The Carroll School is proposing a major expansion of its campus on Waltham Street to give the campus the capacity for five times the number of students it now serves.
The private school for students with dyslexia and other learning disabilities has an upper school serving grades 8 and 9 in Wayland, a middle school on Baker Bridge Road in Lincoln, and a lower school for grades 1–5 on Trapelo Road in Waltham.
The Wayland site now serves about 50 students but will be able to eventualy accommodate 250 students and 80 staff, according to documents filed with the Wayland Planning Department. The school’s total enrollment is 454 students in nine grades.

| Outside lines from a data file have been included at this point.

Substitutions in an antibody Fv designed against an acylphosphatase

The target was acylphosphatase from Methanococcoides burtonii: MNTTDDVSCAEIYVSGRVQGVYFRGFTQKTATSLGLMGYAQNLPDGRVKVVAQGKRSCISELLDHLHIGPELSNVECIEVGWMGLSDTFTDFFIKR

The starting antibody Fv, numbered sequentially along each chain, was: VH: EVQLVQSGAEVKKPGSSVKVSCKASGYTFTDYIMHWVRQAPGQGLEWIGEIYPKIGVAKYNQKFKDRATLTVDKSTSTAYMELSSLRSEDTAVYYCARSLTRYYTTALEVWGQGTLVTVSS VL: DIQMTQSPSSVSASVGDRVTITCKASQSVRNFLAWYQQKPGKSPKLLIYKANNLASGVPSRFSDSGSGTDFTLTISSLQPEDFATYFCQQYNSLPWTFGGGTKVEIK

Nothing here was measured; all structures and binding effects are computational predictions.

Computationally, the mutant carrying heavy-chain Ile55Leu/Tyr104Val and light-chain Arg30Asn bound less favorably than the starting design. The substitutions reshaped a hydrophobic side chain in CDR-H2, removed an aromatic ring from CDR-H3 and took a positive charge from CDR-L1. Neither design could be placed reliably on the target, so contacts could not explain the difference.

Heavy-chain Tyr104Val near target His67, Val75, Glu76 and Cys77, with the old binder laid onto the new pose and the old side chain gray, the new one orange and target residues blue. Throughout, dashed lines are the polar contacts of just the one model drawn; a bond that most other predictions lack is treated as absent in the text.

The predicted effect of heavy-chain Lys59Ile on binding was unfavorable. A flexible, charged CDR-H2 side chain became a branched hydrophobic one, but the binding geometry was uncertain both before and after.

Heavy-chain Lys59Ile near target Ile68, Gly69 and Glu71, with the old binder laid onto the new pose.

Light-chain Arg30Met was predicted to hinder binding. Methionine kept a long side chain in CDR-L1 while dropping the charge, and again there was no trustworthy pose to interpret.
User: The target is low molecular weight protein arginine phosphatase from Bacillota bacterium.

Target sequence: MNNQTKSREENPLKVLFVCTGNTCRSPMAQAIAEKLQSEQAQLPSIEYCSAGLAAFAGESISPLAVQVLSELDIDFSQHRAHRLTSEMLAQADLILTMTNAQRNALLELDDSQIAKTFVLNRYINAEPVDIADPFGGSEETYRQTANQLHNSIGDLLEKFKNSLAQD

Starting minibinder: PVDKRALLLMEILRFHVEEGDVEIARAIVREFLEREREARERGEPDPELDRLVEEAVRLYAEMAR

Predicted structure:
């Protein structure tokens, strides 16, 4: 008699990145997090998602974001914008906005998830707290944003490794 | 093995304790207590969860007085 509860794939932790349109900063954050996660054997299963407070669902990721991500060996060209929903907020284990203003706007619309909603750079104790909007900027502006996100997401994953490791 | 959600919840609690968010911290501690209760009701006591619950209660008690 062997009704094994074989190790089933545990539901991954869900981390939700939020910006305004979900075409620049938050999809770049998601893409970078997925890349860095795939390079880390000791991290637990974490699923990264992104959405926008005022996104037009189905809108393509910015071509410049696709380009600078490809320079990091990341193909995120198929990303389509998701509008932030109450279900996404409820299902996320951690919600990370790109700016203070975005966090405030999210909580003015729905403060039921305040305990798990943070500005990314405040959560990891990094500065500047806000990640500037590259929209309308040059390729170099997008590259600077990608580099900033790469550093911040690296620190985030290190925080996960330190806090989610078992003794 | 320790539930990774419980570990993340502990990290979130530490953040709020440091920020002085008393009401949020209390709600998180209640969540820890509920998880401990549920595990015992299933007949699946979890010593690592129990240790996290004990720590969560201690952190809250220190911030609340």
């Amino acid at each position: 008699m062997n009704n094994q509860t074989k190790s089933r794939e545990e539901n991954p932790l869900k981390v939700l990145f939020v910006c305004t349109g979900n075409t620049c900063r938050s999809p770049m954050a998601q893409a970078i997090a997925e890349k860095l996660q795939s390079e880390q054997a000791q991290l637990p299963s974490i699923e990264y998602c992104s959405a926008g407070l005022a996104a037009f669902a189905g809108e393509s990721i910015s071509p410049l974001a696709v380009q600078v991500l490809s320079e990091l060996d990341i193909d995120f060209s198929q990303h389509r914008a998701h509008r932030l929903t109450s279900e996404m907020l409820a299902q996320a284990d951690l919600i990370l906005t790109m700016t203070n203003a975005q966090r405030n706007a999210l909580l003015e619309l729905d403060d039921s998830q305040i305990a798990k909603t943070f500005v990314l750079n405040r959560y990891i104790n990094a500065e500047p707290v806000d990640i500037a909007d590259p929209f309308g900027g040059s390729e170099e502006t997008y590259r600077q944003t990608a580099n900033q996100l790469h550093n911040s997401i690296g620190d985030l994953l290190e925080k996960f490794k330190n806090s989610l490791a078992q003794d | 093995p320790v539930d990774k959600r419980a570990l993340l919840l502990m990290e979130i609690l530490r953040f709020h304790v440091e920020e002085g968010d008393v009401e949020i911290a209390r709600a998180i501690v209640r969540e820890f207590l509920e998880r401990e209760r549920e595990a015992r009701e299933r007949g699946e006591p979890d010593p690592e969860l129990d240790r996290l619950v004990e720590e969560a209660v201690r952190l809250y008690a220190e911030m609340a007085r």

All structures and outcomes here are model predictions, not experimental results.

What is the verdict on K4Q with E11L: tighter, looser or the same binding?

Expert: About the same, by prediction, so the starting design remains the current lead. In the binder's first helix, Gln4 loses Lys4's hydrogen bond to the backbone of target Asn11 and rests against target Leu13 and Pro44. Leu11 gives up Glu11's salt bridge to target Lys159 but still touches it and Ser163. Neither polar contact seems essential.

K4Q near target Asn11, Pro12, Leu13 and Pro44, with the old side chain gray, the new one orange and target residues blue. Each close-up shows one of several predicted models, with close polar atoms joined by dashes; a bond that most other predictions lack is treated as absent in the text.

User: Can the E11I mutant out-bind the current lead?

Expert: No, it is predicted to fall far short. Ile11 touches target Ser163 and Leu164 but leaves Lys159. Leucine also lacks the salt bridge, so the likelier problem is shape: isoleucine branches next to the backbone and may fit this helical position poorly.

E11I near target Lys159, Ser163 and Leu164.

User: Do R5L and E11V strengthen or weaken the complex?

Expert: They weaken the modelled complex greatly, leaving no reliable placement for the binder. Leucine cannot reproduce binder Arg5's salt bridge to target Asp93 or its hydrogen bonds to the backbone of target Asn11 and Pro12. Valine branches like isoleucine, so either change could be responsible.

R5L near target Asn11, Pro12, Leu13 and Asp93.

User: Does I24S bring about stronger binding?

The Planning Board will hold a public hearing on the application on Wednesday, Oct. 15 at 8:10 p.m. Proposed site plans can be viewed at the Wayland Building Department.
The plan is not to operate the enlarged campus at its full 250-student capacity as soon as construction is completed. Instead, it will serve grades 7-9, with the added space giving flexibility for more enrollment or grade realignment as necessary, said Chris Renyi, assistant head of school for operations and strategy in Wayland.
“This is an early stage in long-term planning to look 10 to 15 years down the road [to see] where and how we can serve as many students as possible,” Renyi said, while also acknowledging that for middle school students, “we are at physical capacity at our locations right now.”
The school proposes to replace two of its smaller buildings (a 1,777-square-foot pool house and a 792-square-foot garage) with a two-story academic building on a footprint of approximately 27,056 square feet and 47,506 square feet in total. Due to the increase in traffic, a school zone with a 20mph speed limit would be created along a stretch of the road. The plan also calls for expanding parking to 118 spaces, new landscaping, stormwater infrastructure, and circulation upgrades.
All three Carroll campuses are located in residential zones. Under the state’s Dover amendment, municipalities must allow educational or religious uses of the properties. As required, the proposed expansion conforms to local zoning regulations on building bulk and height of structures, yard size, lot area, setbacks, open space, and parking and building coverage. The only zoning waiver they’re requesting is so they may provide three bicycle racks rather than the required 12.
The Carroll School was founded in Newton in the 1960s and moved in 1971 to Baker Bridge Road in Lincoln. That property was formerly owned by the Storrow family, which gifted it to Massachusetts General Hospital for use as an extended care facility for convalescing patients, according to an account of the school’s history on its website. The Wayland site was purchased and approved in 2016 to accommodate athletic fields and some of its students.